Individualize instruction by conferencing with children.

The individual reading conference is one of the most productive ways to collect information about a child’s reading and language. It also gives you some insight into the effectiveness of your teaching. An individual conference gives you an up-close look at a child’s reading habits, interests, processes, and strategies in action. Time is allocated in the workshop block to meet with individual children. In an average five minute conference, you will have a conversation with your child about something s/he is reading. Offer the child specific praise and teach one thing that will help this child become a more skilled reader or language user. Information about the conference is recorded in your reading assessment binder. This information is used to track children’s progress, plan small group instruction, and inform whole group needs.

  • Prepare an assessment binder with a section for each child in the class.
  • Schedule time in the workshop block to meet with individual children. Create a monthly calendar to make sure you meet with each child on a regular basis.
  • Have the child read to you from a book in his/her book baggy or a Guided Reading book. If the book comes from the book baggy, this reading will confirm that the book baggy contains “just right” books for the child.
  • Have a conversation (not a quiz!) about the book. This gives you information about the child’s comprehension and language strengths and needs.
  • Use this time to support children both as a speakers and learners of English as well as readers.
  • Make a teaching point. Use running records, anecdotal notes, and the oral reading that the child has just completed to identify a partially developed skill or strategy. Then demonstrate it and have the child try it out.
  • Record notes from the conference in your binder.

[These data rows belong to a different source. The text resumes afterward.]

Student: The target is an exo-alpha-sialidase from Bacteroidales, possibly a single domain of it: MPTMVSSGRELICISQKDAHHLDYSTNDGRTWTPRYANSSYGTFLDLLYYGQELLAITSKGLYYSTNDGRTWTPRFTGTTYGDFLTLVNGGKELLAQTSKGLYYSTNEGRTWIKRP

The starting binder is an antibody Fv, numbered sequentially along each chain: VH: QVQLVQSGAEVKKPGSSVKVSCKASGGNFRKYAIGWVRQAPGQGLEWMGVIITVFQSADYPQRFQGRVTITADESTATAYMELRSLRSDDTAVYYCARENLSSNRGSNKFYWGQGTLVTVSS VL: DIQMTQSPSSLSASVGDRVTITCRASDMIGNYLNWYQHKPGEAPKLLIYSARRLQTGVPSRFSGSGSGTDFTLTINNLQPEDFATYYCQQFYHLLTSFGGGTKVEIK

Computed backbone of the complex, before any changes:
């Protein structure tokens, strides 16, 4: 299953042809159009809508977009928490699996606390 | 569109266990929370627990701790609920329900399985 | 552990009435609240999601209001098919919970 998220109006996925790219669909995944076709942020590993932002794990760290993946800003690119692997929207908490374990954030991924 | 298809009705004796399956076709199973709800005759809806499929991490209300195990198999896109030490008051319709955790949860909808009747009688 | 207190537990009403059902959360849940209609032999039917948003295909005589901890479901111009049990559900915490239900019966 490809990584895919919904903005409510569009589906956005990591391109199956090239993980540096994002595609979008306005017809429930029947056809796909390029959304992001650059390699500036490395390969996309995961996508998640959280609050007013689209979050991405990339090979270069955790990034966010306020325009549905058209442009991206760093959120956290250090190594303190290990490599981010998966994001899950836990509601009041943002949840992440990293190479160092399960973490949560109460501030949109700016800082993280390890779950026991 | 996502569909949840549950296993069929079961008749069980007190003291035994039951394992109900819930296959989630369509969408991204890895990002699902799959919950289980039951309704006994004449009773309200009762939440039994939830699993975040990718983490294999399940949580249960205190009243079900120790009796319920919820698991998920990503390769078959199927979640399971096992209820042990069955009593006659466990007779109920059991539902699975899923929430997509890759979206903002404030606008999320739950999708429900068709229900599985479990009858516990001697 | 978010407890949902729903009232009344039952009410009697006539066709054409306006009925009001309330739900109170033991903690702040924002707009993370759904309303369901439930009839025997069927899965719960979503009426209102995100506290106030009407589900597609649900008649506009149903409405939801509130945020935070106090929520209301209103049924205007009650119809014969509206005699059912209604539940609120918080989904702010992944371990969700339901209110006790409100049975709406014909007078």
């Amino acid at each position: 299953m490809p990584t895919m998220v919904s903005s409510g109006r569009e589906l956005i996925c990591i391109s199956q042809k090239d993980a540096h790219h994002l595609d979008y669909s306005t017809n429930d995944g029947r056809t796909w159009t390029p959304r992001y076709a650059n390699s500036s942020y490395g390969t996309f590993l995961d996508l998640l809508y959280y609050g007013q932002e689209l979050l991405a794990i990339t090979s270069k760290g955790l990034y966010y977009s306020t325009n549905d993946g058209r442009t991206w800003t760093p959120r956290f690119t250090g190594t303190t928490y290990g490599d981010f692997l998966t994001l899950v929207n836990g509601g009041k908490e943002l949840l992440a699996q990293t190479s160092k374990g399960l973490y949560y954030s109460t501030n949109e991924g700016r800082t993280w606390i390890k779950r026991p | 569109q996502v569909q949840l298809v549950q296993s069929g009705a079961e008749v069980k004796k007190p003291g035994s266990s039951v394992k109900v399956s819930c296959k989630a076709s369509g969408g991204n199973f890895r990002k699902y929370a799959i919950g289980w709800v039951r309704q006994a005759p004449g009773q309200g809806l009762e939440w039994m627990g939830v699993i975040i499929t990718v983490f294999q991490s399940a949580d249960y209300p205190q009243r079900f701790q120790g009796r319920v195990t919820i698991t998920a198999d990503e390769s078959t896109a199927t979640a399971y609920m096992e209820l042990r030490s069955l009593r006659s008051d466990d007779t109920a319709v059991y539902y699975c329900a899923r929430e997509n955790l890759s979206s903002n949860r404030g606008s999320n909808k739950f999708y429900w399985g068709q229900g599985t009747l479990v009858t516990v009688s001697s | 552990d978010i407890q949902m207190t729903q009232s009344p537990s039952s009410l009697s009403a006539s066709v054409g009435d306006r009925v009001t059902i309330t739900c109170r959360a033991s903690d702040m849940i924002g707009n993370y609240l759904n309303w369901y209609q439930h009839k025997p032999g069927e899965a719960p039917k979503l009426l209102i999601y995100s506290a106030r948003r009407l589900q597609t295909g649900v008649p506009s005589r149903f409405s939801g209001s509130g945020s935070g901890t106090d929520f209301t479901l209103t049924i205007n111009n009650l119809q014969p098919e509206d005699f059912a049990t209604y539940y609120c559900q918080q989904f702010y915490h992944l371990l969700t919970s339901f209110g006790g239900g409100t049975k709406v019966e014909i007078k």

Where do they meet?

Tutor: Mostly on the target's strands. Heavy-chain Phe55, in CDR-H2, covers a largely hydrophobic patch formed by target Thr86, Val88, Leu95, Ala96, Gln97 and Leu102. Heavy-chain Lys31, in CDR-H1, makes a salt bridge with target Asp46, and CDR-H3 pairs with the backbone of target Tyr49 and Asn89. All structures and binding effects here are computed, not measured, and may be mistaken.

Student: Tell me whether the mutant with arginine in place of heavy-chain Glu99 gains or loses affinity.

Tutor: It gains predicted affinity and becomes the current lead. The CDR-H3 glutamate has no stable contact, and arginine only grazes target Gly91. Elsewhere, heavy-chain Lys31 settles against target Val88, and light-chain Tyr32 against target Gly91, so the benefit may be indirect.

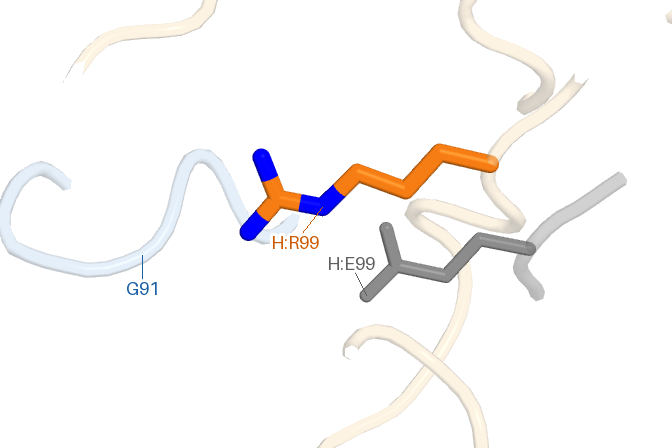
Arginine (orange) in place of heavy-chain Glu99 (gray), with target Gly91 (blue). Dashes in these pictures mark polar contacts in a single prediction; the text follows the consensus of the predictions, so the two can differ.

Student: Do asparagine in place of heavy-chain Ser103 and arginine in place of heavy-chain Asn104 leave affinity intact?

Facilitate share sessions that solidify children’s learning.

Workshop concludes with share time. The children reconvene to the large group meeting area and can bring along the books or response journals that they will use if they are selected to share. Start share time by reiterating the teaching point. Then invite children to share their experiences with applying the teaching point to their independent reading, to something they learned as readers, or to something about being a reader in the classroom reading community. Recognize and celebrate children who stayed focused and on task during workshop time. Share time lasts for approximately five minutes. End the share time by making the teaching point one final time.

  • Call the children to the large group meeting area. Remind them to bring the journals, writings, and books that they want to share.
  • Preselect no more than three children to share, based on your observations of these children during work time.
  • Remind the children of the teaching point and call upon the preselected children to share one at a time.
  • Briefly address classroom culture issues that occurred during workshop and recognize the children who stayed on task.
  • Let the children think about and talk about what they practiced or learned during workshop time.
  • End the workshop by restating the teaching point.